Algebraic Noncommutative Geometry

A noncommutative algebra $A$, called an algebraic noncommutative geometry, is defined, with a parameter $\epsilon$ in the centre. When $\epsilon$ is set to zero, the commutative algebra $A^0$ of algebraic functions on an algebraic manifold $M$ is obtained. This $A^0$ is a subalgebra of $C(M)$, which is dense if $M$ is compact. The generators of $A$ define an immersion of $M$ into $R^n$, and $M$ inherits a Poisson structure as the limit of the commutator. Thus $A$ is a quantisation of a Poisson manifold. If an ordering convention is prescribed for $A$ then a star product on $M$ is obtained.
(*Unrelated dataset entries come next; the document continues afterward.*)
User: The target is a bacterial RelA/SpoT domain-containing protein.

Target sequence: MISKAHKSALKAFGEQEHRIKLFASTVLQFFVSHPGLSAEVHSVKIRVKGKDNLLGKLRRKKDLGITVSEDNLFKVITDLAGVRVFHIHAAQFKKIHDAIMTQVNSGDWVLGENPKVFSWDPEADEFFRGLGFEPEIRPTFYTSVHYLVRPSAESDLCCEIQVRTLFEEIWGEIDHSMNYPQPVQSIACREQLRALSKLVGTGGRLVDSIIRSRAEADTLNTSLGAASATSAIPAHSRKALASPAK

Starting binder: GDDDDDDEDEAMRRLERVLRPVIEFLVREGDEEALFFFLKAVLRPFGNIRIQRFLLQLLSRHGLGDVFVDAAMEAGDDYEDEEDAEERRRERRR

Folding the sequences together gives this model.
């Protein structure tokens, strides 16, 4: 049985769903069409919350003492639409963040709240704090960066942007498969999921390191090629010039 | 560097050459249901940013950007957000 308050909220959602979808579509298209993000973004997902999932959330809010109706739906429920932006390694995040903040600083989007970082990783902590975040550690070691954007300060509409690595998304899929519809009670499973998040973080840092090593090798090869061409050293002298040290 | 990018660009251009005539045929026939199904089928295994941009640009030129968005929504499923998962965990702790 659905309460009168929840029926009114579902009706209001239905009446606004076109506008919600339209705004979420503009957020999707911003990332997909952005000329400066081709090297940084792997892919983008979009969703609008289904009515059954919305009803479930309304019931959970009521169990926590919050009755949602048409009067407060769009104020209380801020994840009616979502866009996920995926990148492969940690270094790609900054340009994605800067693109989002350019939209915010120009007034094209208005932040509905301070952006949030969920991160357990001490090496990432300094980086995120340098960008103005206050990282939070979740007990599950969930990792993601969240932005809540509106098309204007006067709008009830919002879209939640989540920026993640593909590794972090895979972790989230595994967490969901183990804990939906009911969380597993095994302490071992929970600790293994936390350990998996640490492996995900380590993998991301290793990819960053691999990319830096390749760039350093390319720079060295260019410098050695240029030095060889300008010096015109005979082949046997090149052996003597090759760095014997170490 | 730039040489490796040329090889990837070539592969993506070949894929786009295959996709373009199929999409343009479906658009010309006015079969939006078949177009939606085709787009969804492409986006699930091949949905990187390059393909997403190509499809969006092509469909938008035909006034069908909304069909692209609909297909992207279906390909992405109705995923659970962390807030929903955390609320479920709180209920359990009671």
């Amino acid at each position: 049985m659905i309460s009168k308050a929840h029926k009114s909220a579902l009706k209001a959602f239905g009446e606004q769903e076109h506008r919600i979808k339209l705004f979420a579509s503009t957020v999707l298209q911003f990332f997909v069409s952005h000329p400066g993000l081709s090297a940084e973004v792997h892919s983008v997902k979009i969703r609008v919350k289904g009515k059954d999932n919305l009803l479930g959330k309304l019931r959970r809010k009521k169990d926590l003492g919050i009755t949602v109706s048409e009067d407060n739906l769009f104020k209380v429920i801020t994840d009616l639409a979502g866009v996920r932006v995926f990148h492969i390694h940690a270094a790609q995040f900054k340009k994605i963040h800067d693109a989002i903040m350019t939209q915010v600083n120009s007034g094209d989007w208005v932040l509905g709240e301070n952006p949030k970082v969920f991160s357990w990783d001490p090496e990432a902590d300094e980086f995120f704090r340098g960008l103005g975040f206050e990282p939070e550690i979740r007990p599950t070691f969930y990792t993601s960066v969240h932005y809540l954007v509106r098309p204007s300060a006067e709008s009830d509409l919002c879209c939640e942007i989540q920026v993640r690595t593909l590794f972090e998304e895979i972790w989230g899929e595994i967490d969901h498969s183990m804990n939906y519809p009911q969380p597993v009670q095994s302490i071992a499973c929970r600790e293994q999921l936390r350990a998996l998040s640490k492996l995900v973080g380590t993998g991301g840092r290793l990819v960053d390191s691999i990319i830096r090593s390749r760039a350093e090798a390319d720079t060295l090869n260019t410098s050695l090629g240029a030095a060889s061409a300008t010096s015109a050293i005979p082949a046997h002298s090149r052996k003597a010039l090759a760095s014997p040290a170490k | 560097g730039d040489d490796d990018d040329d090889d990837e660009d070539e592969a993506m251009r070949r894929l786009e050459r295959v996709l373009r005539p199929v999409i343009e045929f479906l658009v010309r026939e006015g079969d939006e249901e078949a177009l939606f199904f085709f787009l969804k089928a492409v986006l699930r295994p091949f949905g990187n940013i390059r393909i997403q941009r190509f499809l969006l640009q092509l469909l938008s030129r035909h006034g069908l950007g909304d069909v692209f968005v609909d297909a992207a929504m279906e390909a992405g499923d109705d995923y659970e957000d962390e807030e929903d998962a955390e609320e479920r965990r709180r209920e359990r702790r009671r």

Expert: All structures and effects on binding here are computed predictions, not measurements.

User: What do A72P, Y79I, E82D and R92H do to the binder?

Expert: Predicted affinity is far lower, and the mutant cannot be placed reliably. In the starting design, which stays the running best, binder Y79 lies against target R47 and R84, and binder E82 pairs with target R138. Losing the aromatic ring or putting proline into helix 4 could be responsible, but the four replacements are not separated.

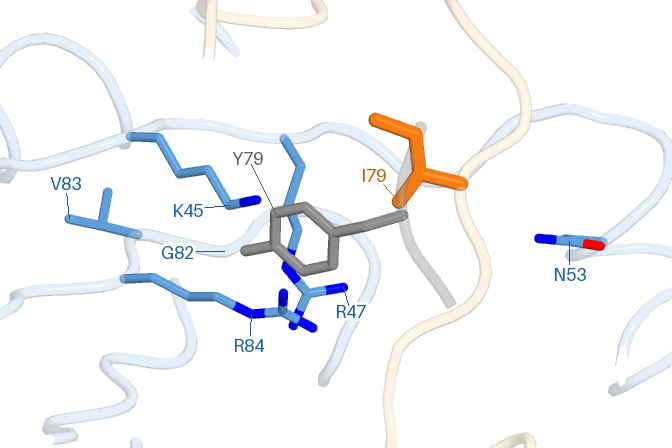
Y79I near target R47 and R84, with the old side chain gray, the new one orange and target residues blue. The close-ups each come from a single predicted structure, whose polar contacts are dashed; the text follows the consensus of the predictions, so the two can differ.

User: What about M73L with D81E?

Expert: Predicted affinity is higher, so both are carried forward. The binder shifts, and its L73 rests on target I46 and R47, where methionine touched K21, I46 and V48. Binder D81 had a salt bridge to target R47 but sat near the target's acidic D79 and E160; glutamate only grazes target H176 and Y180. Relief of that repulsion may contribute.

Homomorphism and isomorphisms between noncommutative geometries are defined, and the map from $A$ to the Heisenberg algebra is used both to give an analogue of a coordinate chart, and to give $A$ a quantum group structure. Examples of algebraic noncommutative geometries are given, which include $R^n$, $T^\star S^2$, $T^2$, $S^2$ and surfaces of rotation. A definition of a metric on $M$ which can be extended to noncommutative geometry is given and this is used in an application of noncommutative geometry to the numerical analysis of surfaces.